Após a apresentação da tarde, Fabius convidou as partes a examinar o texto e retornar às 20h com considerações, para então produzir mais uma versão do documento na quinta-feira. Foi convocada uma reunião do chamado Comitê de Paris, o grupo liderado por sete duplas de ministros para tratar dos assuntos espinhosos.

Na plenária, tudo pareceu dar para trás. Embora elogiassem o trabalho da presidência francesa, todos os países expressaram grandes ressalvas em relação ao texto.

“Ele não é corajoso o bastante, nem ambicioso o bastante”, declarou o comissário europeu para a Ação Climática, Miguel Arias Cañete, pouco antes do início da reunião. “Nós não aceitaremos um acordo que não sirva ao seu propósito.” As palavras foram repetidas quase literalmente pela representante da UE na plenária.

A África do Sul, que atualmente detém a presidência rotativa do G77, reclamou de que o texto não dava a dimensão correta da escala e da previsibilidade do financiamento após 2020. A Suíça, em nome do chamado Grupo de Integridade Ambiental, queixou-se do desequilíbrio também no artigo sobre finanças. O Grupo Umbrella, que reúne grandes poluidores desenvolvidos como EUA, Canadá e Austrália, também acusou desquilíbrio – só que achando que os pobres estavam sendo beneficiados. As Maldivas ameaçaram não assinar nenhum acordo que fosse levar seu povo “à extinção”.

O tom geral de todas as intervenções era uma reafirmação das posições de sempre das partes da Convenção do Clima, que há 24 anos emperra a luta contra o aquecimento global e que precisará chegar a um bom termo em 24 horas: os países em desenvolvimento querendo que os ricos assumam o ônus da luta contra a mudança do clima e os ricos querendo rachar a conta com os pobres.

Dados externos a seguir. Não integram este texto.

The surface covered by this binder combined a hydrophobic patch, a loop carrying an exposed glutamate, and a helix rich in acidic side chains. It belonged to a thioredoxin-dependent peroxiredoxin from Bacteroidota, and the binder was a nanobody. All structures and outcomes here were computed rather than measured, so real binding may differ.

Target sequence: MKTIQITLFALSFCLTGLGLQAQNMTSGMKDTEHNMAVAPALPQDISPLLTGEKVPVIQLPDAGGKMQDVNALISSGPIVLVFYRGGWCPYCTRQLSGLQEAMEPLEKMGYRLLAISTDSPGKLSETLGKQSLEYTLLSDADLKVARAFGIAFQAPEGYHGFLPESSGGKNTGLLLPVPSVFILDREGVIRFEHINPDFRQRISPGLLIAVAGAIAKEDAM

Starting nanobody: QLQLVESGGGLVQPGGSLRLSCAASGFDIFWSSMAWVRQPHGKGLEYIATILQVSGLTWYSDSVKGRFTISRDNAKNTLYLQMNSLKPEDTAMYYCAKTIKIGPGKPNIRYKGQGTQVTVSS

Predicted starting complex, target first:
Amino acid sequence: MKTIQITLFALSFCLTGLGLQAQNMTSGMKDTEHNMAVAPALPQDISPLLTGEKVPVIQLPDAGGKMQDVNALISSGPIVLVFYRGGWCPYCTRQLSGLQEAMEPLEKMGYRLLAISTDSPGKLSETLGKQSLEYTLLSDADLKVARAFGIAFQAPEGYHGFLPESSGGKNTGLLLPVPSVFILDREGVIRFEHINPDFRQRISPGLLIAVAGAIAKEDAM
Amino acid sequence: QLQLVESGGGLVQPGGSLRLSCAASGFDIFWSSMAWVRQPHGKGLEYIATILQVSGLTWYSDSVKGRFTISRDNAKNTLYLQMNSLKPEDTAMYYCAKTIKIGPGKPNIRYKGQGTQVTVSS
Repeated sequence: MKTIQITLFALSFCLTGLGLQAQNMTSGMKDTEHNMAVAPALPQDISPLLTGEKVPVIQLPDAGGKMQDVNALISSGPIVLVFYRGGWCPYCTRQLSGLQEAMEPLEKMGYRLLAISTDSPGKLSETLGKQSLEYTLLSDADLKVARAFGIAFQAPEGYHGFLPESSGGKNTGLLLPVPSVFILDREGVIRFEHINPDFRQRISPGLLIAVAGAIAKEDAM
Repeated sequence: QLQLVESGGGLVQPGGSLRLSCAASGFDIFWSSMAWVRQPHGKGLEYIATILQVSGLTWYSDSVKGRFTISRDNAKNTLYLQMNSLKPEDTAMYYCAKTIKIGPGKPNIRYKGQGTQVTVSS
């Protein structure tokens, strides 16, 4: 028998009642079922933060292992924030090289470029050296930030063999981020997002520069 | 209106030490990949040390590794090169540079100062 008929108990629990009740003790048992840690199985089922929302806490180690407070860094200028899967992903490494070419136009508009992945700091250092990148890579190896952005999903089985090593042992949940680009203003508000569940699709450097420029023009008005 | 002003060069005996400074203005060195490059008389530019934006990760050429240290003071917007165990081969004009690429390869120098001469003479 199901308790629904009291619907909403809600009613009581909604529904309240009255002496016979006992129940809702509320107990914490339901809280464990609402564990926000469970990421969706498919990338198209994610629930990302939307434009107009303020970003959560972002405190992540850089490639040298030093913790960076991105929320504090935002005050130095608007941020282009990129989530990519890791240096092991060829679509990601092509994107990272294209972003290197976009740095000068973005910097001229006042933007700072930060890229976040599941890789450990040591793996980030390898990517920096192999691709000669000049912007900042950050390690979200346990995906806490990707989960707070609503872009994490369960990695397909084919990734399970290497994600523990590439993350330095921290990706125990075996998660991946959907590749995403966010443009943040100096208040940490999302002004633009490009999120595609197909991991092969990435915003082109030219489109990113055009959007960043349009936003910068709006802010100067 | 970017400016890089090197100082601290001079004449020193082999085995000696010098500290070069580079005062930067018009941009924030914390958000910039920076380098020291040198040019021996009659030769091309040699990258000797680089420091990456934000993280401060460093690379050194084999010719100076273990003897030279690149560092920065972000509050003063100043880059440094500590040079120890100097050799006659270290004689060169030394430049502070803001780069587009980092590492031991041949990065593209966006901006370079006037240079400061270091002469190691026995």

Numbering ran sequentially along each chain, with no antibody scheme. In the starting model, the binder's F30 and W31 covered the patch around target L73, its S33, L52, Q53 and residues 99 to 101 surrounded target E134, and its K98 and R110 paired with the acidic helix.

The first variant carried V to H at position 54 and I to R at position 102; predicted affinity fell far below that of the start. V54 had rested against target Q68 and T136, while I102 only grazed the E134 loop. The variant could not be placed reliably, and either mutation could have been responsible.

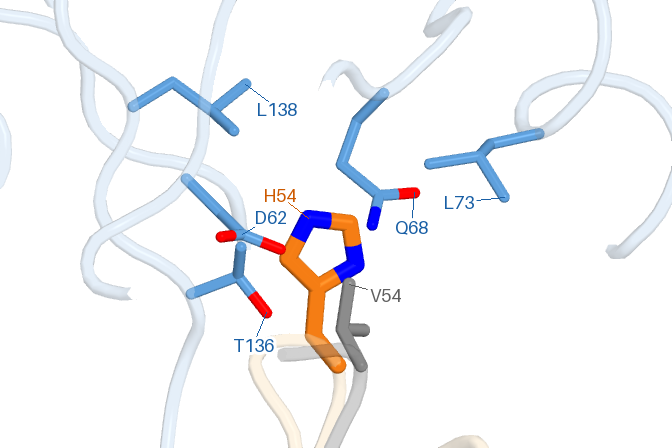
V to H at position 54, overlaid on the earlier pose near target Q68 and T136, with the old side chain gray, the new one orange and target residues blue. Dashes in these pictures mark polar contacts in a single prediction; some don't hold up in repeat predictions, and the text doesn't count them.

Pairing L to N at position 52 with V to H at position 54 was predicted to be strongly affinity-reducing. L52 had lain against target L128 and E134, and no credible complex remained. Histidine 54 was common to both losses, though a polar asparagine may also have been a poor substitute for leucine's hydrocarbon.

Em parte, trata-se de puro teatro, já que os entendimentos políticos de bastidor são sempre mais avançados do que se deixa transparecer nas manifestações públicas. Em parte, porém, os países demonstram quão difícil é mostrar a tal “flexibilidade” da qual todos falam, mas que ninguém pratica por vontade própria.

Algumas manifestações de países petroleiros beiraram o surrealismo. A Arábia Saudita, por exemplo, disse que a menção a números e datas na visão de longo prazo joga contra a ambição do acordo (quando o exato oposto é verdade). A embaixadora venezuelana Claudia Salerno fez uma pregação defendendo o limite de temperatura de 1,5oC, para concluir pedindo a Fabius que botasse colchetes no artigo que diz que nenhum país poderá apresentar reservas (ou seja, descumpri-lo ao seu bel-prazer argumentando discordância com princípios) ao acordo.

Um raro momento de sanidade na plenária veio de onde menos se esperava: da Rússia, tradicional vilão climático. O representante russo repreendeu seus pares por perderem tempo repetindo os mesmos velhos discursos, e pediu ação: “O mundo está esperando por esse documento. Está esperando há oito anos.” Foi aplaudido.